▶ [PROBLEM REQUIREMENTS]:
For the records below, please print exactly and only the lines from the one with "Binder Tyr70Trp with" down to the one with "Biochemist: Binder Phe7 fills", both ends included, omitting the pictures.

++++

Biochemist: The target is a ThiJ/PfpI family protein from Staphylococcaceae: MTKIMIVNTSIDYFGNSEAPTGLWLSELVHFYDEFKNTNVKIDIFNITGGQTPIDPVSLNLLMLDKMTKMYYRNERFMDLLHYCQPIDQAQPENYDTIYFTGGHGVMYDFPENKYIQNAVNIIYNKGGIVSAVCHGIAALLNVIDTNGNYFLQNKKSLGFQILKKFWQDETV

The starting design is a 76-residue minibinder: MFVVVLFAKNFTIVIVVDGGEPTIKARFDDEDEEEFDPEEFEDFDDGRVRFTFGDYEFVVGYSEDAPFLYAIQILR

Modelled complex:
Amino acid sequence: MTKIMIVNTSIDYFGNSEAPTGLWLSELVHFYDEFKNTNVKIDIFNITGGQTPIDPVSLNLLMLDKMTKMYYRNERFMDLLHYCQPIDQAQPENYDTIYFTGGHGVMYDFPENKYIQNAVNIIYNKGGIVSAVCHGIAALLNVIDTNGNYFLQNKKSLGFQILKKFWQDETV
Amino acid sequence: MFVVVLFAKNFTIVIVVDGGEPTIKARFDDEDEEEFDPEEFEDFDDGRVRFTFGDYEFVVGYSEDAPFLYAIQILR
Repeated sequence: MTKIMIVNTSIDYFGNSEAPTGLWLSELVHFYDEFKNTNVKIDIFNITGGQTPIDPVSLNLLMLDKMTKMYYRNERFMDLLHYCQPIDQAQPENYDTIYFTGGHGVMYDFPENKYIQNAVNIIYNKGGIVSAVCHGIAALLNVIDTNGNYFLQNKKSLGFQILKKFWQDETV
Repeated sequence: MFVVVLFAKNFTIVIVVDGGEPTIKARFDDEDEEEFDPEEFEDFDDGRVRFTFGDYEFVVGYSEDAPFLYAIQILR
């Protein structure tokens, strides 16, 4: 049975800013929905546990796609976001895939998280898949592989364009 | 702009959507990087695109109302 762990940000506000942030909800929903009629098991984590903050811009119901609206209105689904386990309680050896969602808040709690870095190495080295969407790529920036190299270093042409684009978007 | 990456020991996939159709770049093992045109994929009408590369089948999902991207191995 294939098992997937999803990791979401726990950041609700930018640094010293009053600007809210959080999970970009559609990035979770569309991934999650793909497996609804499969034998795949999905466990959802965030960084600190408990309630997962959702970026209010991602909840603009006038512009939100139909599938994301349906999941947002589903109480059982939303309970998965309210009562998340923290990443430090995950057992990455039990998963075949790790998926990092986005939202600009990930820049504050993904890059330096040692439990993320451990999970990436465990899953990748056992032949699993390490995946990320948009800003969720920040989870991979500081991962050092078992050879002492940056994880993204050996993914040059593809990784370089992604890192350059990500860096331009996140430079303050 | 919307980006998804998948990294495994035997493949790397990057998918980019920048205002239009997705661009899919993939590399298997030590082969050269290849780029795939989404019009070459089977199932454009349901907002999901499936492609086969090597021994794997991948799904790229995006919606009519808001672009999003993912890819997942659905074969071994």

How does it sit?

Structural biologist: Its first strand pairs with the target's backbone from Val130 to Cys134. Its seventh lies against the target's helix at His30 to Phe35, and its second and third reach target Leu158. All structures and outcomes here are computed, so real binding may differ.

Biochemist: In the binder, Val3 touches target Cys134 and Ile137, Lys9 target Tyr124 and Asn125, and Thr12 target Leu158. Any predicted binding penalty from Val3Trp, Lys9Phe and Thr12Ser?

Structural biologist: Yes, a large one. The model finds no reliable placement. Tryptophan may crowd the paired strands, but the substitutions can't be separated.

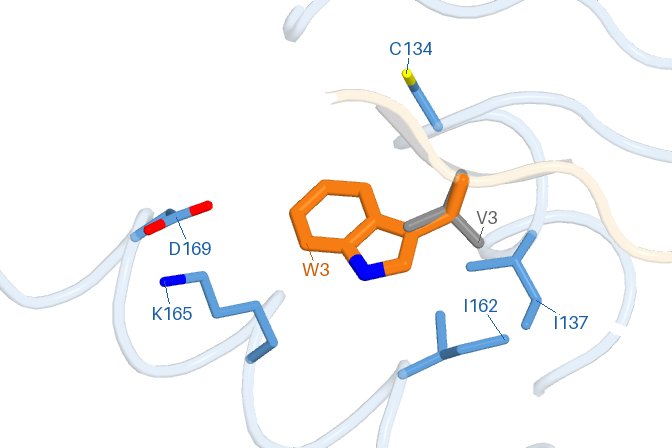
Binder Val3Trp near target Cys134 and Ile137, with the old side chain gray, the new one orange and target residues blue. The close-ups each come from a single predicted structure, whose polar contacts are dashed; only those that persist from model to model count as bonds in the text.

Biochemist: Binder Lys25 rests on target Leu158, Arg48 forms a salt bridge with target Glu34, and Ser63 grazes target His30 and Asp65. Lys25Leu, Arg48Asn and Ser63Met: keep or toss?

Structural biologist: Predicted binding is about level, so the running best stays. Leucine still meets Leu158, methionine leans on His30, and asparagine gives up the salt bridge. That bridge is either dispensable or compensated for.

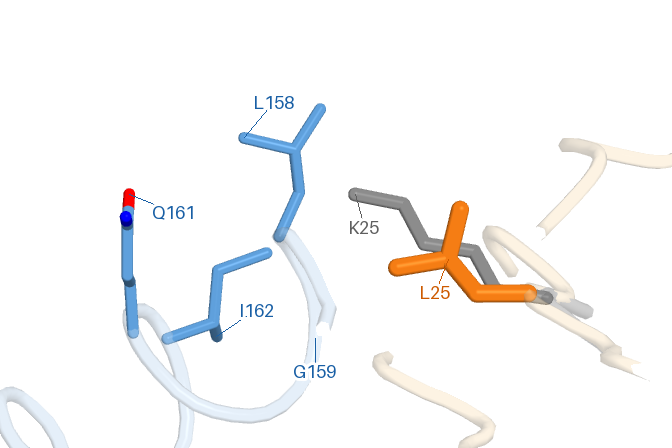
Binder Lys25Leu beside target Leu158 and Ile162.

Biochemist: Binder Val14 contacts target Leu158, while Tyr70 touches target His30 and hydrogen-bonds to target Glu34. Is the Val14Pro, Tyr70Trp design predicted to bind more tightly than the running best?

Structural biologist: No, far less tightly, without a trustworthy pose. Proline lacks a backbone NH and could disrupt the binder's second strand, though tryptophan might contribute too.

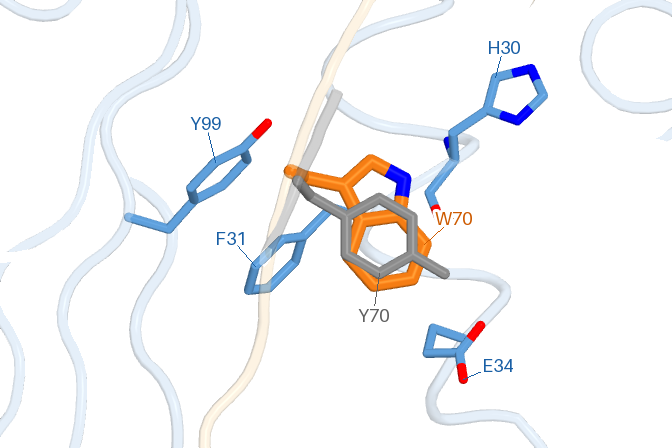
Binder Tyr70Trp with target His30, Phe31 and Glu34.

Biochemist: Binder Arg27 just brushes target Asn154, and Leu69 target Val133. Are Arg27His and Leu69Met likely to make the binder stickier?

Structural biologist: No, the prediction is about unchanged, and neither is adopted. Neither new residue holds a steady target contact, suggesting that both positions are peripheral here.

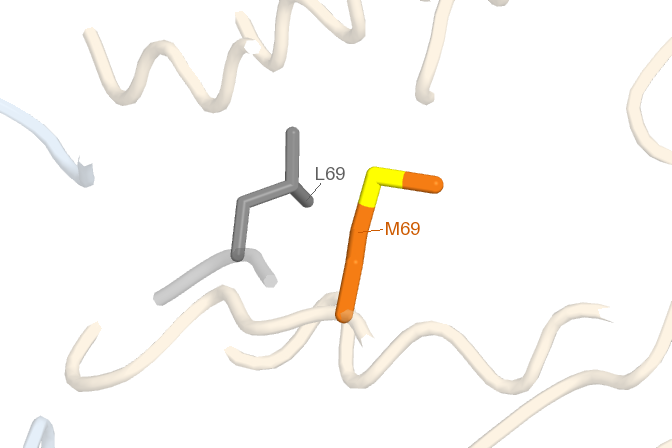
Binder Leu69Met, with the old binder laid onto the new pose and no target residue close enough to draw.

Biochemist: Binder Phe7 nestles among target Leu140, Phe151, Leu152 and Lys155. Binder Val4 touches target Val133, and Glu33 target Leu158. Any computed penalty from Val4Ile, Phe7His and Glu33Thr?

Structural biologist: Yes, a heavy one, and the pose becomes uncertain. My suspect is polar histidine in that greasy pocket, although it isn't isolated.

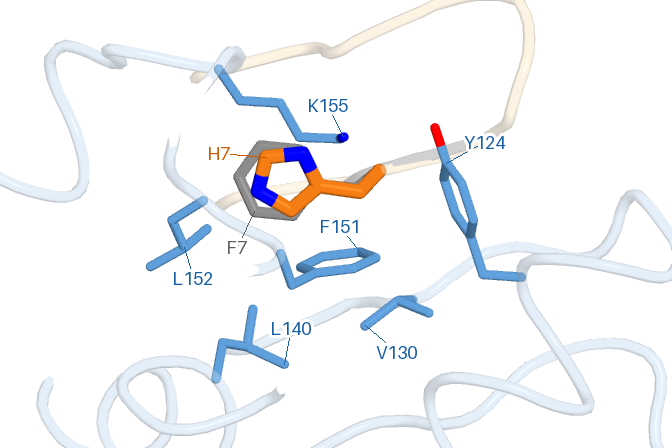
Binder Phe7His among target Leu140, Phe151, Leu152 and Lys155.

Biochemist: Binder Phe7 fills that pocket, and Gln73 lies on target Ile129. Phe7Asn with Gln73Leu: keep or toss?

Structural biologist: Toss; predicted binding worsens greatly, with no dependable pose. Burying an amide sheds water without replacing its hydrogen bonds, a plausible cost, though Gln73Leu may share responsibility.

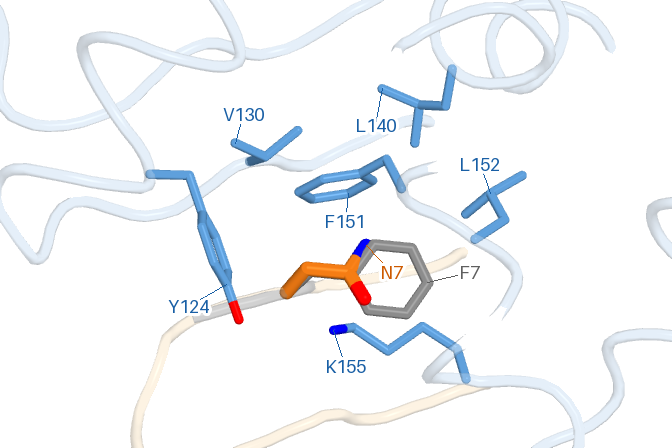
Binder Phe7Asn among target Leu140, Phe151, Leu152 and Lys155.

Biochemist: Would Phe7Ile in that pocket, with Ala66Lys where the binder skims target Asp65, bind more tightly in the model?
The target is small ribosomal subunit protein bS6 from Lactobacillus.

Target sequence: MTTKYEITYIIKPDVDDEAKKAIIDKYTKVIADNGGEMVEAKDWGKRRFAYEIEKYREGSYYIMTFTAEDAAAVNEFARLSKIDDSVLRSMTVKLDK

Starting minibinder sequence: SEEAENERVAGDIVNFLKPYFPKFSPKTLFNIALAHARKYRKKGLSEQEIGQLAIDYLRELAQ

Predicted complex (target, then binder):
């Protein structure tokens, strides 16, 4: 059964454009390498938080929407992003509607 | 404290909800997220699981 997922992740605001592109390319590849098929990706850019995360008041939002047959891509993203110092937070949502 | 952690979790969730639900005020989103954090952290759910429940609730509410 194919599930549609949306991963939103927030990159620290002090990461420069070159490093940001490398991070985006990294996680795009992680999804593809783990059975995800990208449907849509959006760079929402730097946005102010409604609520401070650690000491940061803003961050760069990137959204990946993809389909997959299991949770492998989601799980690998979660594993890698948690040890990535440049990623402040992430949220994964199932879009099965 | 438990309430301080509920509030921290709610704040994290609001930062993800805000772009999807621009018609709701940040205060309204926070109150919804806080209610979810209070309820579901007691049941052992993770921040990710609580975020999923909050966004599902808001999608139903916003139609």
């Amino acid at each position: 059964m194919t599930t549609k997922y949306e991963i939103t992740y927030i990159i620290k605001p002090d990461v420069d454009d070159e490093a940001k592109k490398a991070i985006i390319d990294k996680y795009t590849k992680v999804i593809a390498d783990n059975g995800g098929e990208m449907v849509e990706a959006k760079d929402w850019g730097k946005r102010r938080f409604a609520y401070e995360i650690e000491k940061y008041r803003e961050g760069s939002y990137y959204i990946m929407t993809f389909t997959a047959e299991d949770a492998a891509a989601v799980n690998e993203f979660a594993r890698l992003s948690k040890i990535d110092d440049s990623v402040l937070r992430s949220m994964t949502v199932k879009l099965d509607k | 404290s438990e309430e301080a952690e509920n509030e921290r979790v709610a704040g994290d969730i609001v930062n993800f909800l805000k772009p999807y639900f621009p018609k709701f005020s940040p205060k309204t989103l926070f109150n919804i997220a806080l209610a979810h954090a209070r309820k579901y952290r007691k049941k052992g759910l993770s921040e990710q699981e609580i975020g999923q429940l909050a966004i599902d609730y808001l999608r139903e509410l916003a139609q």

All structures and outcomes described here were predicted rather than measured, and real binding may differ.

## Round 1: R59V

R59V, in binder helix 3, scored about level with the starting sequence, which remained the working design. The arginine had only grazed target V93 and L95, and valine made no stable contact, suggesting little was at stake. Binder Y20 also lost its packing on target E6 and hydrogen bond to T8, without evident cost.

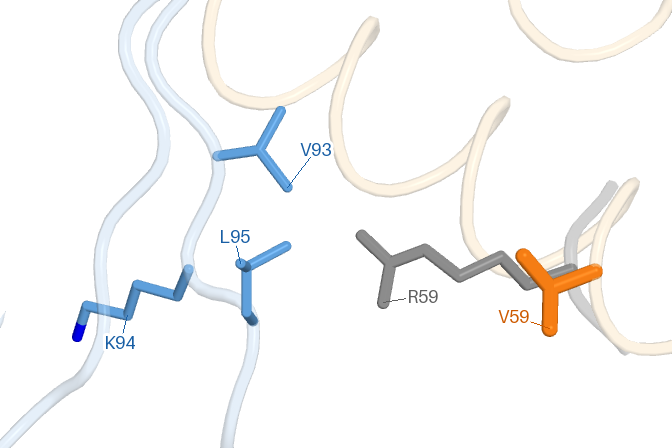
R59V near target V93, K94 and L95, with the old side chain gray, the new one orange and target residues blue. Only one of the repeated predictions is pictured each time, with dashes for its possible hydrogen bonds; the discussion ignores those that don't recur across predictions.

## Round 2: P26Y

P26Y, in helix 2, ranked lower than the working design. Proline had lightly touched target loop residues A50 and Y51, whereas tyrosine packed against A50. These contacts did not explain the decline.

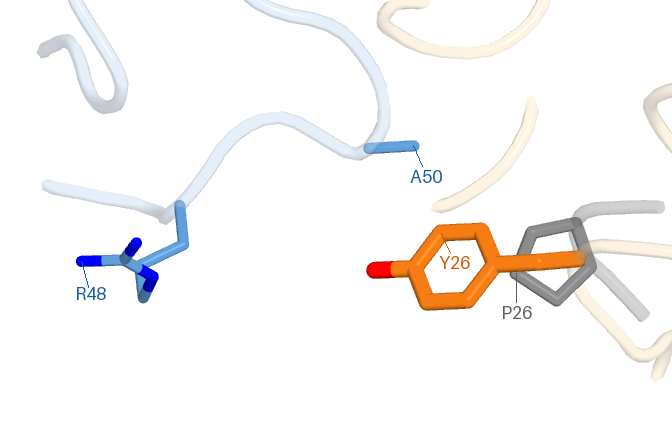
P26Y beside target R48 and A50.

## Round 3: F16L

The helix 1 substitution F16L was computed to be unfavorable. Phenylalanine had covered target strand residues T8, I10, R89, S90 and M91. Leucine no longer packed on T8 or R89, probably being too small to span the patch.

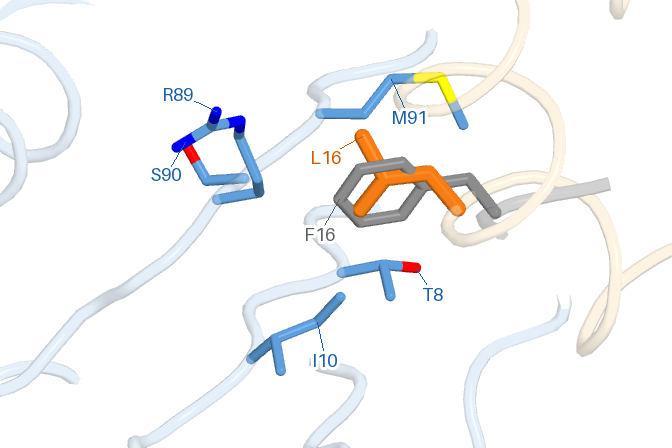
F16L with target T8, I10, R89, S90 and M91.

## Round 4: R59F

++++

▶ [RESULT OF THIS EXERCISE]:
Binder Tyr70Trp with target His30, Phe31 and Glu34.

Biochemist: Binder Arg27 just brushes target Asn154, and Leu69 target Val133. Are Arg27His and Leu69Met likely to make the binder stickier?

Structural biologist: No, the prediction is about unchanged, and neither is adopted. Neither new residue holds a steady target contact, suggesting that both positions are peripheral here.

Binder Leu69Met, with the old binder laid onto the new pose and no target residue close enough to draw.

Biochemist: Binder Phe7 nestles among target Leu140, Phe151, Leu152 and Lys155. Binder Val4 touches target Val133, and Glu33 target Leu158. Any computed penalty from Val4Ile, Phe7His and Glu33Thr?

Structural biologist: Yes, a heavy one, and the pose becomes uncertain. My suspect is polar histidine in that greasy pocket, although it isn't isolated.

Binder Phe7His among target Leu140, Phe151, Leu152 and Lys155.

Biochemist: Binder Phe7 fills that pocket, and Gln73 lies on target Ile129. Phe7Asn with Gln73Leu: keep or toss?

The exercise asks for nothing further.